Misadventures in the Land of Fables #15
The Frogs Who Rode Snakeback appears in Book Three of the Panchatantra. Book Three describes an extended conflict between Crows and Owls. The crows hatch a plan to spy on their enemy. A crow poses as a traitor and joins the other side, when he returns his king praises him for his fortitude, but the crows says he accepted the “great tribulation” of living with their enemies because of the benefits it would bring. He relates this fable to illustrate his point:
An old snake, knowing it could no longer hunt its prey, presents itself to the frogs and solicits their pity with a tale of misfortune and a curse laid upon it by a holy man. The curse condemns the snake to becoming a beast of burden to its former prey, the frogs, and to live only what they might afford him. The king of the frogs makes the snake his mount and pledges to keep it suitably fed and watered. The snake endures this subjugation so that it may eat well in its old age.
AN ODD NARRATIVE
The character of the aging predator who tricks its prey into providing for it turns up in Aesop as well, where they meet with varying degrees of success—here we witness a notably subdued outcome. And the advice is more strategic than the clear or self-evident morals found in Aesop.
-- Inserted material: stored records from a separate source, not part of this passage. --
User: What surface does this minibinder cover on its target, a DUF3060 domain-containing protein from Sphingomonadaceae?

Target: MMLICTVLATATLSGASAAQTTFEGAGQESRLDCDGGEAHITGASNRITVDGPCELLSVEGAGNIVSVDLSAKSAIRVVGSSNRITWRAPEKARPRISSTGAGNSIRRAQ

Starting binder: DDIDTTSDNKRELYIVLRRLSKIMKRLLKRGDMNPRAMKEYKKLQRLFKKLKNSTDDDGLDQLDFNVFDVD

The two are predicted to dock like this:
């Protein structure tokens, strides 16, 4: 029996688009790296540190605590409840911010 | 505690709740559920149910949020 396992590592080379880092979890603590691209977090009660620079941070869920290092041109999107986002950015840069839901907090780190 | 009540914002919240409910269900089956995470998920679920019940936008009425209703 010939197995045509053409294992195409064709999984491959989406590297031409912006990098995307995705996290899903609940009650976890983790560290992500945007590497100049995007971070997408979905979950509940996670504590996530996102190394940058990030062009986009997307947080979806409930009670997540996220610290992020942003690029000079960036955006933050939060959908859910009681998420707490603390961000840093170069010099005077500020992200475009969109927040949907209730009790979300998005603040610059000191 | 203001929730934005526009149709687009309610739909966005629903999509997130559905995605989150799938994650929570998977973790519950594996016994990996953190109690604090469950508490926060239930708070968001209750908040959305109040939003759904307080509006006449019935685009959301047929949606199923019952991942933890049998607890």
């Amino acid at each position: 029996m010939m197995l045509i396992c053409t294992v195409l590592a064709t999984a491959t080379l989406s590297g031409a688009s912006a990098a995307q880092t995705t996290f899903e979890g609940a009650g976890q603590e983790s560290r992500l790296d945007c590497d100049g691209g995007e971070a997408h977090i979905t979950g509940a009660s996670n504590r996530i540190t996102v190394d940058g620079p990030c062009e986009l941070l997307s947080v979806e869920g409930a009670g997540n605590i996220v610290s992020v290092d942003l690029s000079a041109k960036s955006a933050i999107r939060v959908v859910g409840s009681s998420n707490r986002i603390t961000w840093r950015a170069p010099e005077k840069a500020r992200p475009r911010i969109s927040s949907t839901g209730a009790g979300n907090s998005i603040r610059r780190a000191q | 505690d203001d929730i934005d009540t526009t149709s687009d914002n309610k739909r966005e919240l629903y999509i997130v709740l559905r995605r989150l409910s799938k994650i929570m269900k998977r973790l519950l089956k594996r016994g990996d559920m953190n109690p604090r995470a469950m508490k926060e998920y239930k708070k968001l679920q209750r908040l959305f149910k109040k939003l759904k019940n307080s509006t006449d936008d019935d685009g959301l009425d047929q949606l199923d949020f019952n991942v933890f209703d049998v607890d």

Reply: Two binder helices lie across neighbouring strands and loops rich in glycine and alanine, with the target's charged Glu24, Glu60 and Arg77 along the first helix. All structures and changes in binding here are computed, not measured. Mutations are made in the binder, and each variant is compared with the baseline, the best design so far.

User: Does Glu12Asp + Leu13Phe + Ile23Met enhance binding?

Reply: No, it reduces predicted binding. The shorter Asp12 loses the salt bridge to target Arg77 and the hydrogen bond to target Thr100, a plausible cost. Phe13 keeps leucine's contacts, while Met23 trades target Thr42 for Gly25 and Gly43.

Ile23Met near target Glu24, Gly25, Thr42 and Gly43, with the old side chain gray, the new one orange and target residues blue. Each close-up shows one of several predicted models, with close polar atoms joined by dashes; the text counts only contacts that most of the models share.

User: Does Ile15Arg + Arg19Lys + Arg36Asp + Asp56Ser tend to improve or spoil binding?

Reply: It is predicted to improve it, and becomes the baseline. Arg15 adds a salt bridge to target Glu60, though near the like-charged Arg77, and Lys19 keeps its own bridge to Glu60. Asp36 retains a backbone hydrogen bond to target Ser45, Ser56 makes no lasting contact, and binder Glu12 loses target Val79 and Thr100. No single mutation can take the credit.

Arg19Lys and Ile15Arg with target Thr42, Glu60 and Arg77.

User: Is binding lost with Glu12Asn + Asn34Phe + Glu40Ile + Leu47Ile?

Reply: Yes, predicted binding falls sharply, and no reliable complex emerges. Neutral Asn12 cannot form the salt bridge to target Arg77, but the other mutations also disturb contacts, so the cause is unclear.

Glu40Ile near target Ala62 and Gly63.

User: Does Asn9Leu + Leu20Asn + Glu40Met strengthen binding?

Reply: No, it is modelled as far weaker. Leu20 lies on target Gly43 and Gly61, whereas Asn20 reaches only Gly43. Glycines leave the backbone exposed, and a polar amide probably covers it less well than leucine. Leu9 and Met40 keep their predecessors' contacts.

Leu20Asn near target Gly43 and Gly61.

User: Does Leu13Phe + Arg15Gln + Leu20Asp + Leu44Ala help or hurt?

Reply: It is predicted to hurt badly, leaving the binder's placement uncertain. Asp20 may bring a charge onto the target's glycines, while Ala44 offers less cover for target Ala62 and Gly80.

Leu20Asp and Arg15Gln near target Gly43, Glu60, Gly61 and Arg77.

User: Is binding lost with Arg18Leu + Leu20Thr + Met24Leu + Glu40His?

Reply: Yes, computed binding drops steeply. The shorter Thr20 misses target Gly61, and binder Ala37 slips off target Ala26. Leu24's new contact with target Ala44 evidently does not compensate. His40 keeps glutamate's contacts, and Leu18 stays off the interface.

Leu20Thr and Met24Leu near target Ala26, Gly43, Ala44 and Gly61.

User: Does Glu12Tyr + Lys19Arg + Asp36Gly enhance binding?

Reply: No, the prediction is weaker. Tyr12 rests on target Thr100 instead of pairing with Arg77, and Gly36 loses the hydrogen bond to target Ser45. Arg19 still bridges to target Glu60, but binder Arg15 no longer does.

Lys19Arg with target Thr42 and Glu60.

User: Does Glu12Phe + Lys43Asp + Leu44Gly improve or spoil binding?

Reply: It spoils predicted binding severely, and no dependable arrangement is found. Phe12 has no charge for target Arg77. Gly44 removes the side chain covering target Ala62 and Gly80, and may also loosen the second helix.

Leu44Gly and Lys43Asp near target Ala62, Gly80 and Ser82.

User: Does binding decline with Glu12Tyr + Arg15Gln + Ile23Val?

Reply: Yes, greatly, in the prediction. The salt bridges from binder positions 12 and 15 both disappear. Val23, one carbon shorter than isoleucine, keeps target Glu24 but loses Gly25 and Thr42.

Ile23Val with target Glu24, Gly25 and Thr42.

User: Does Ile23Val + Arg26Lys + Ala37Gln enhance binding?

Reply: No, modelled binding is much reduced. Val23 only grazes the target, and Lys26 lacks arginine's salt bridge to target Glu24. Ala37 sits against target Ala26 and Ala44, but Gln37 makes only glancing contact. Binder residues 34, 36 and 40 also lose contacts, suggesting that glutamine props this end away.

But it’s an odd narrative structure for a fable. Half the action occurs in flashback, in a story within a story, that persuades the frogs to provide for it: the snake confesses to an accidental attack on a young boy, after chasing a frog into his house; but he boy was the son of a holy man and the holy man lays a curse upon the snake. Back in the present, all that remains is for the king of the frogs to make his decision.
This is a confidence trick. A pitch, a deal, larded with emotion and pretended low-status. The frogs believe the snake because his proposition flatters them, by comparison; they feel superior, and the king seizes the opportunity for aggrandisement. Thus they agree to let the snake eat some of their number.
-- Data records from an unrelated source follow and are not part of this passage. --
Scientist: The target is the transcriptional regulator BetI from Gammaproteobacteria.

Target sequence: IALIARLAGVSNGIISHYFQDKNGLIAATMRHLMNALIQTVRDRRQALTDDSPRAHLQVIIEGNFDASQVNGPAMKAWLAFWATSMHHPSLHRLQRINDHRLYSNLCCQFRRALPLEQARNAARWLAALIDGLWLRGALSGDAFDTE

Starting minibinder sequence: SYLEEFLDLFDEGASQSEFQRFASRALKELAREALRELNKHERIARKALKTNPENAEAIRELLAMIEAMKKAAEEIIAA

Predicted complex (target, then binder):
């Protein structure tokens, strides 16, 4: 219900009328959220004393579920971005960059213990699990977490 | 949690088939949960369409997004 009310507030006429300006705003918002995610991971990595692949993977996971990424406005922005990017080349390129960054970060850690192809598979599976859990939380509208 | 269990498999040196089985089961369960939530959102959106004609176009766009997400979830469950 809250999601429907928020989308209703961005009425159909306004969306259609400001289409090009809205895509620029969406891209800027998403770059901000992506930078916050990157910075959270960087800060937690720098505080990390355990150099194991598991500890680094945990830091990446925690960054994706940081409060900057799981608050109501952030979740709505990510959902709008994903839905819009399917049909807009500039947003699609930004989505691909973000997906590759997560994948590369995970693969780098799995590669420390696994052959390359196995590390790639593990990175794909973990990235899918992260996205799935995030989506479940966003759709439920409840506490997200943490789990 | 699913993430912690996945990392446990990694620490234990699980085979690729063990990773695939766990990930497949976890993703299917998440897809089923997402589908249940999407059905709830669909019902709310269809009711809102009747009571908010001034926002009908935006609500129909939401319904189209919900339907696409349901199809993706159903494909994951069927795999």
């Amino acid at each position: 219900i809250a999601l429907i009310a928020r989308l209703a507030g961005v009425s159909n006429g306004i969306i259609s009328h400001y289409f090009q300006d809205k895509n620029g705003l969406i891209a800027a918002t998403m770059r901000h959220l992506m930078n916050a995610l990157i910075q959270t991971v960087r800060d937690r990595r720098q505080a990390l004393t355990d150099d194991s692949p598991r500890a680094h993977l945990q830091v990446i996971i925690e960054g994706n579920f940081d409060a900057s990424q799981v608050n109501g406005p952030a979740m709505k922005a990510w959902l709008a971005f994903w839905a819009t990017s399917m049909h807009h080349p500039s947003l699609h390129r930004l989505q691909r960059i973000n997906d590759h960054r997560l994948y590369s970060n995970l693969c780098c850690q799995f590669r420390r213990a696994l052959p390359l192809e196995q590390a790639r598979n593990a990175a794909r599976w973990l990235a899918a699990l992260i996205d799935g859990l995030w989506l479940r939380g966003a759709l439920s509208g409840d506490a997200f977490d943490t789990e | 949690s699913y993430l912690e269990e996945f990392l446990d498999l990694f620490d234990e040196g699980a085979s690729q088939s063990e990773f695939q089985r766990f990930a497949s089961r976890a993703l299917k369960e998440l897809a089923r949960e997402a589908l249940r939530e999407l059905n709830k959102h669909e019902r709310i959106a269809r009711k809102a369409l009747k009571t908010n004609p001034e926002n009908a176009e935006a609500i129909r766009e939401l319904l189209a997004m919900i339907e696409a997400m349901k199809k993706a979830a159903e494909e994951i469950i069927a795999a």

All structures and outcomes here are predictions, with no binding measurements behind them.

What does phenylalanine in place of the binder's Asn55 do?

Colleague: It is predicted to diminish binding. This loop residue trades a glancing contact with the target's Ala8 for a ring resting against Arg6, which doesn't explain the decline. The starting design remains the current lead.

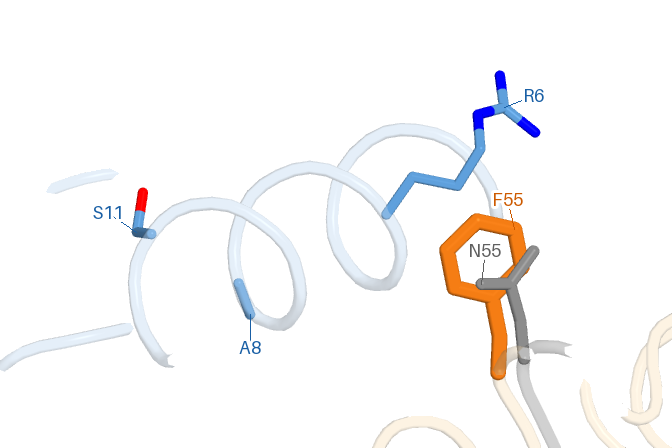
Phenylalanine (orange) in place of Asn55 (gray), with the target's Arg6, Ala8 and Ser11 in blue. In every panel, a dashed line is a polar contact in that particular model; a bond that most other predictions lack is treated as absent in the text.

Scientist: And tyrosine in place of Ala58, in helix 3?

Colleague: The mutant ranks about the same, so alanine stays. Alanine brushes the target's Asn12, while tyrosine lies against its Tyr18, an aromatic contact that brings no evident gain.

THE ORDINARY FOLK PAY THE PRICE
The vanity of the king was the grit that worked its way into my soft grey matter. The price of this vanity was the slaughter (of some) of his subjects. In Calila and Dimna, they agree terms: two frogs a day; in the Panchatantra, the snake’s trick is structured so that his need for food is explicitly tied to his ability to perform as the king’s mount, once the king becomes attached to the arrangement he allows the snake to eat its fill of the plebeian frogs.
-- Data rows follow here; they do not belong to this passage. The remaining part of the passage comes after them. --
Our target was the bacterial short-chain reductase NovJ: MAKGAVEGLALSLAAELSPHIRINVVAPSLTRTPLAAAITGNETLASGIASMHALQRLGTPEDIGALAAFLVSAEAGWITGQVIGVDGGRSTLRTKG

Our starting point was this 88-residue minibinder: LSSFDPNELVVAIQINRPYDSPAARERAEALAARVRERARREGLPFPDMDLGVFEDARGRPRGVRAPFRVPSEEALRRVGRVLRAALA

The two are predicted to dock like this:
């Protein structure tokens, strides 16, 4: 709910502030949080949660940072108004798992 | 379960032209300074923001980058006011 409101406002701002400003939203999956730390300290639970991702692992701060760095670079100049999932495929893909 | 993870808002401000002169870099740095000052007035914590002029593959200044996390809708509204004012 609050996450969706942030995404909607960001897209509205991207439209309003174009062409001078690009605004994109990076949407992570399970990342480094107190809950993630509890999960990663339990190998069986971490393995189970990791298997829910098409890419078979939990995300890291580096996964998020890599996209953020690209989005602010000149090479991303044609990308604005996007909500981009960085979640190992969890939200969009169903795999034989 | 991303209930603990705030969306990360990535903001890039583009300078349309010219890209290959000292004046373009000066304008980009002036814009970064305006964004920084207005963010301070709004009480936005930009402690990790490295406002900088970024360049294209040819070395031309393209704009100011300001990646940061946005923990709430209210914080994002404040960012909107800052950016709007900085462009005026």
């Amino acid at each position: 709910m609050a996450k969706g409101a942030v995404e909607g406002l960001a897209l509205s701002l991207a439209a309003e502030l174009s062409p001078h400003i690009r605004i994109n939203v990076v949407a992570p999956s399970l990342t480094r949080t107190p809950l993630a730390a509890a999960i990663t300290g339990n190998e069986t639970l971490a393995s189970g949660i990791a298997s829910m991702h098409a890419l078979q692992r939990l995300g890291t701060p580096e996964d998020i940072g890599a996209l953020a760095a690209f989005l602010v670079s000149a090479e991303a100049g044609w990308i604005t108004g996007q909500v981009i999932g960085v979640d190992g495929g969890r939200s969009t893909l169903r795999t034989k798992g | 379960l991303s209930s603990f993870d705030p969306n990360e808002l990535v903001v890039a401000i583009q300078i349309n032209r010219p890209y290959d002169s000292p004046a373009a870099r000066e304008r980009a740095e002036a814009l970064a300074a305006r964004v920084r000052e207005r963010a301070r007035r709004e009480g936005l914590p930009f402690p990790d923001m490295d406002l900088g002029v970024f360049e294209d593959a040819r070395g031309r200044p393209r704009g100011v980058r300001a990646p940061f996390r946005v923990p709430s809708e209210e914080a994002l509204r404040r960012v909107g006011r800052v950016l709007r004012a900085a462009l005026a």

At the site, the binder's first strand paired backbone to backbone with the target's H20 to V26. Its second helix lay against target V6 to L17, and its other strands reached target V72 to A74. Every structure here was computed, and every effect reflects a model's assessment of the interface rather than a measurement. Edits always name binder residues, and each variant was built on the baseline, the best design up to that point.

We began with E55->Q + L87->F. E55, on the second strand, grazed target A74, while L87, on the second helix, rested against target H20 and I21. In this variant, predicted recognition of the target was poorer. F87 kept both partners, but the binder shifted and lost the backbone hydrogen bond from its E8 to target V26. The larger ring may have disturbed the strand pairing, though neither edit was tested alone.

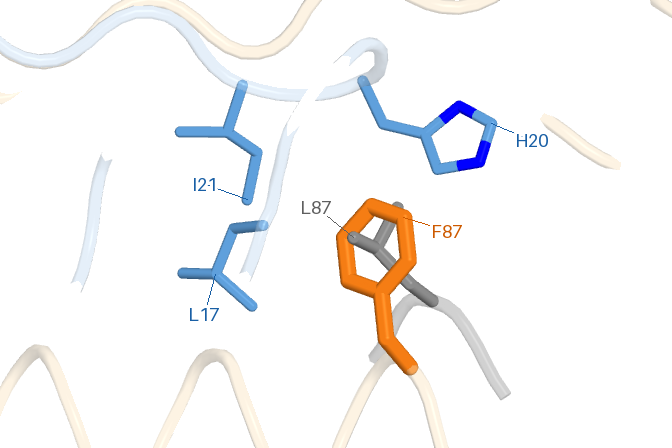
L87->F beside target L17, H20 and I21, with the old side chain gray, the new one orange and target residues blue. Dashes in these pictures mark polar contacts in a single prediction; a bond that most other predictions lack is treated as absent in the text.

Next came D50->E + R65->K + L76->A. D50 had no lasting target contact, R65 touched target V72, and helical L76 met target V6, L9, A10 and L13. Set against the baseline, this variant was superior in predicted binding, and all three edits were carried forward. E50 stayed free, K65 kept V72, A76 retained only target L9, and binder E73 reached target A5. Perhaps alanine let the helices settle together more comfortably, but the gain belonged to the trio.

It’s troubling enough in the Lion and the Hares when the animals of the forest agree to offer themselves to placate the rampaging lion. It’s an atrocity. But when it is enacted merely for the glory and gratification of the king, it is obscene. Maybe in ancient history calculated loss of life for your monarch was less controversial. It is not something I can countenance.
Confidence tricks and self-aggrandizing leaders are not anachronisms, unfortunately.